> [What the task requires]:
Would you output the listing exactly, with every image omitted?

###

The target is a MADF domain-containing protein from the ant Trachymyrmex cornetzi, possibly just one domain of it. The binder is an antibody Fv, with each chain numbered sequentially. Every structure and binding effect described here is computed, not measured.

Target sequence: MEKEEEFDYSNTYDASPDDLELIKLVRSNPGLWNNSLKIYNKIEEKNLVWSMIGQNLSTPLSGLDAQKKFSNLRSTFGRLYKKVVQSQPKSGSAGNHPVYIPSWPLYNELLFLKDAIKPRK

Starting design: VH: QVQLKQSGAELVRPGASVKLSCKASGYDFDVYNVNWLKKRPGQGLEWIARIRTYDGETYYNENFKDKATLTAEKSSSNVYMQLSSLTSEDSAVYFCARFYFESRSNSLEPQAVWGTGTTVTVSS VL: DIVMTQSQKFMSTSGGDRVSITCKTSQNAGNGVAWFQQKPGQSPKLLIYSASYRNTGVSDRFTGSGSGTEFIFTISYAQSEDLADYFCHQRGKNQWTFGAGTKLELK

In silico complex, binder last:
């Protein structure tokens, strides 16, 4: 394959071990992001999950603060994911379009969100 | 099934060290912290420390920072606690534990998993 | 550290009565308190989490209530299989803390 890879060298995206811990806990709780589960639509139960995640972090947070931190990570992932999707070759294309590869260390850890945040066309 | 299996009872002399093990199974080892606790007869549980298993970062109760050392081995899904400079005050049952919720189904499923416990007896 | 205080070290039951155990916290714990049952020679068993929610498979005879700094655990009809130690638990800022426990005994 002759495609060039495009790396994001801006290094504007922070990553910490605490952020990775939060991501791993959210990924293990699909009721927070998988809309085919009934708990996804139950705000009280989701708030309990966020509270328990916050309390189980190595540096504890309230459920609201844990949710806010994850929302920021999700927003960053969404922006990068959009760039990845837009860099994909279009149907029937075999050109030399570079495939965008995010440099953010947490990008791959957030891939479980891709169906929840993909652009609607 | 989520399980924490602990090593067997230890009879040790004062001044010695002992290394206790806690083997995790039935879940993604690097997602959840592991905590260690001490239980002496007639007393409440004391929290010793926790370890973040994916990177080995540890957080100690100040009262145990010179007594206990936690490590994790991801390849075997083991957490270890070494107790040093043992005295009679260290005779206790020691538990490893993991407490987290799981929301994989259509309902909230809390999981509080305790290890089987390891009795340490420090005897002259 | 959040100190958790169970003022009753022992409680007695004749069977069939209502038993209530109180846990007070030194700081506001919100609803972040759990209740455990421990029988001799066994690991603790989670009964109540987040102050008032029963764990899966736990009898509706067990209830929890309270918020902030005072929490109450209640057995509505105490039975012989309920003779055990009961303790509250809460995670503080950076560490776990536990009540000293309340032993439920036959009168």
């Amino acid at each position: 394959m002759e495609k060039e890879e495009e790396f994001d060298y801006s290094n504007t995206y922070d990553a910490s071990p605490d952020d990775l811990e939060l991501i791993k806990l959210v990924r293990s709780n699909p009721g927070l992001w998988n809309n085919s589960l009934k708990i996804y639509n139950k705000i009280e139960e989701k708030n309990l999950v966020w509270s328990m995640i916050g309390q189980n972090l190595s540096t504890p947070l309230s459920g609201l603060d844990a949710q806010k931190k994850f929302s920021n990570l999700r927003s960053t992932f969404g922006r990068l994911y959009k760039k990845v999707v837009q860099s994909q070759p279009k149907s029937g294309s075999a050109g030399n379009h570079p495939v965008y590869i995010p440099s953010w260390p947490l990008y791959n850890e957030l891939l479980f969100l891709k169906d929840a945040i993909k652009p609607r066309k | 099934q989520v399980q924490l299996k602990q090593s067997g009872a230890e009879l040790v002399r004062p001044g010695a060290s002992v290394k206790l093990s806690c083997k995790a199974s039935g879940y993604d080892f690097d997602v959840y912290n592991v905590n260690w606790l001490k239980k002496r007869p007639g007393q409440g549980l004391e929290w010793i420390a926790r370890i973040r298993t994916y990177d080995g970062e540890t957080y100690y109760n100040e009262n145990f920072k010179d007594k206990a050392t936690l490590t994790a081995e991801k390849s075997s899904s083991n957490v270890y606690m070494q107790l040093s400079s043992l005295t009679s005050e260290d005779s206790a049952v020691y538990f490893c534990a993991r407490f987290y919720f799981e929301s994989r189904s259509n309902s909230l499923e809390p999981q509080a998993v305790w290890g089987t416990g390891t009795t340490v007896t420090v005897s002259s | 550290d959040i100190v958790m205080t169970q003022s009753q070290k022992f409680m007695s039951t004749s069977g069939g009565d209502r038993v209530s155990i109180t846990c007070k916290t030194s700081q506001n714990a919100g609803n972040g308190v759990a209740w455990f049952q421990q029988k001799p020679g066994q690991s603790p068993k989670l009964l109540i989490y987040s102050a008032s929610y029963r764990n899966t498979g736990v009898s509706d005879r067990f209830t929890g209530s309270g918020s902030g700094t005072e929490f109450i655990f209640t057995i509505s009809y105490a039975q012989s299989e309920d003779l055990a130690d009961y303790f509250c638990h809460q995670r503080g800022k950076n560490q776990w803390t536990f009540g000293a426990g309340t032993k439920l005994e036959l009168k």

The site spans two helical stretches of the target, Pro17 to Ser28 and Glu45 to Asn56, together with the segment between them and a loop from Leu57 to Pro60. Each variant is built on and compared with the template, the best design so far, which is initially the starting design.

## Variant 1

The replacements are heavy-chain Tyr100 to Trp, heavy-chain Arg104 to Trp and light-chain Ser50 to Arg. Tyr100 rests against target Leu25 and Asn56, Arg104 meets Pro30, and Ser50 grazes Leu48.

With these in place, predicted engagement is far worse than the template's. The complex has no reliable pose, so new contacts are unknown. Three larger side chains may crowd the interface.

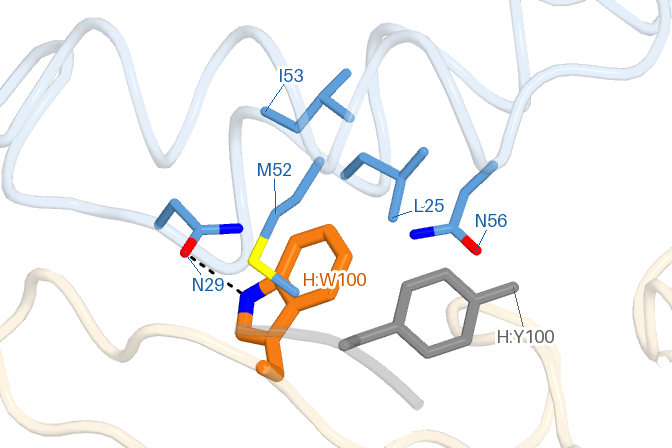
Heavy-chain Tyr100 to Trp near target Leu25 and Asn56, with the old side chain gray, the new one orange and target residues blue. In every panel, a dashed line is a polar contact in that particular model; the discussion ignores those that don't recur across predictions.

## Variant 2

###

> [Solution below]:
The target is a MADF domain-containing protein from the ant Trachymyrmex cornetzi, possibly just one domain of it. The binder is an antibody Fv, with each chain numbered sequentially. Every structure and binding effect described here is computed, not measured.

Target sequence: MEKEEEFDYSNTYDASPDDLELIKLVRSNPGLWNNSLKIYNKIEEKNLVWSMIGQNLSTPLSGLDAQKKFSNLRSTFGRLYKKVVQSQPKSGSAGNHPVYIPSWPLYNELLFLKDAIKPRK

Starting design: VH: QVQLKQSGAELVRPGASVKLSCKASGYDFDVYNVNWLKKRPGQGLEWIARIRTYDGETYYNENFKDKATLTAEKSSSNVYMQLSSLTSEDSAVYFCARFYFESRSNSLEPQAVWGTGTTVTVSS VL: DIVMTQSQKFMSTSGGDRVSITCKTSQNAGNGVAWFQQKPGQSPKLLIYSASYRNTGVSDRFTGSGSGTEFIFTISYAQSEDLADYFCHQRGKNQWTFGAGTKLELK

In silico complex, binder last:
């Protein structure tokens, strides 16, 4: 394959071990992001999950603060994911379009969100 | 099934060290912290420390920072606690534990998993 | 550290009565308190989490209530299989803390 890879060298995206811990806990709780589960639509139960995640972090947070931190990570992932999707070759294309590869260390850890945040066309 | 299996009872002399093990199974080892606790007869549980298993970062109760050392081995899904400079005050049952919720189904499923416990007896 | 205080070290039951155990916290714990049952020679068993929610498979005879700094655990009809130690638990800022426990005994 002759495609060039495009790396994001801006290094504007922070990553910490605490952020990775939060991501791993959210990924293990699909009721927070998988809309085919009934708990996804139950705000009280989701708030309990966020509270328990916050309390189980190595540096504890309230459920609201844990949710806010994850929302920021999700927003960053969404922006990068959009760039990845837009860099994909279009149907029937075999050109030399570079495939965008995010440099953010947490990008791959957030891939479980891709169906929840993909652009609607 | 989520399980924490602990090593067997230890009879040790004062001044010695002992290394206790806690083997995790039935879940993604690097997602959840592991905590260690001490239980002496007639007393409440004391929290010793926790370890973040994916990177080995540890957080100690100040009262145990010179007594206990936690490590994790991801390849075997083991957490270890070494107790040093043992005295009679260290005779206790020691538990490893993991407490987290799981929301994989259509309902909230809390999981509080305790290890089987390891009795340490420090005897002259 | 959040100190958790169970003022009753022992409680007695004749069977069939209502038993209530109180846990007070030194700081506001919100609803972040759990209740455990421990029988001799066994690991603790989670009964109540987040102050008032029963764990899966736990009898509706067990209830929890309270918020902030005072929490109450209640057995509505105490039975012989309920003779055990009961303790509250809460995670503080950076560490776990536990009540000293309340032993439920036959009168």
């Amino acid at each position: 394959m002759e495609k060039e890879e495009e790396f994001d060298y801006s290094n504007t995206y922070d990553a910490s071990p605490d952020d990775l811990e939060l991501i791993k806990l959210v990924r293990s709780n699909p009721g927070l992001w998988n809309n085919s589960l009934k708990i996804y639509n139950k705000i009280e139960e989701k708030n309990l999950v966020w509270s328990m995640i916050g309390q189980n972090l190595s540096t504890p947070l309230s459920g609201l603060d844990a949710q806010k931190k994850f929302s920021n990570l999700r927003s960053t992932f969404g922006r990068l994911y959009k760039k990845v999707v837009q860099s994909q070759p279009k149907s029937g294309s075999a050109g030399n379009h570079p495939v965008y590869i995010p440099s953010w260390p947490l990008y791959n850890e957030l891939l479980f969100l891709k169906d929840a945040i993909k652009p609607r066309k | 099934q989520v399980q924490l299996k602990q090593s067997g009872a230890e009879l040790v002399r004062p001044g010695a060290s002992v290394k206790l093990s806690c083997k995790a199974s039935g879940y993604d080892f690097d997602v959840y912290n592991v905590n260690w606790l001490k239980k002496r007869p007639g007393q409440g549980l004391e929290w010793i420390a926790r370890i973040r298993t994916y990177d080995g970062e540890t957080y100690y109760n100040e009262n145990f920072k010179d007594k206990a050392t936690l490590t994790a081995e991801k390849s075997s899904s083991n957490v270890y606690m070494q107790l040093s400079s043992l005295t009679s005050e260290d005779s206790a049952v020691y538990f490893c534990a993991r407490f987290y919720f799981e929301s994989r189904s259509n309902s909230l499923e809390p999981q509080a998993v305790w290890g089987t416990g390891t009795t340490v007896t420090v005897s002259s | 550290d959040i100190v958790m205080t169970q003022s009753q070290k022992f409680m007695s039951t004749s069977g069939g009565d209502r038993v209530s155990i109180t846990c007070k916290t030194s700081q506001n714990a919100g609803n972040g308190v759990a209740w455990f049952q421990q029988k001799p020679g066994q690991s603790p068993k989670l009964l109540i989490y987040s102050a008032s929610y029963r764990n899966t498979g736990v009898s509706d005879r067990f209830t929890g209530s309270g918020s902030g700094t005072e929490f109450i655990f209640t057995i509505s009809y105490a039975q012989s299989e309920d003779l055990a130690d009961y303790f509250c638990h809460q995670r503080g800022k950076n560490q776990w803390t536990f009540g000293a426990g309340t032993k439920l005994e036959l009168k």

The site spans two helical stretches of the target, Pro17 to Ser28 and Glu45 to Asn56, together with the segment between them and a loop from Leu57 to Pro60. Each variant is built on and compared with the template, the best design so far, which is initially the starting design.

## Variant 1

The replacements are heavy-chain Tyr100 to Trp, heavy-chain Arg104 to Trp and light-chain Ser50 to Arg. Tyr100 rests against target Leu25 and Asn56, Arg104 meets Pro30, and Ser50 grazes Leu48.

With these in place, predicted engagement is far worse than the template's. The complex has no reliable pose, so new contacts are unknown. Three larger side chains may crowd the interface.

Heavy-chain Tyr100 to Trp near target Leu25 and Asn56, with the old side chain gray, the new one orange and target residues blue. In every panel, a dashed line is a polar contact in that particular model; the discussion ignores those that don't recur across predictions.

## Variant 2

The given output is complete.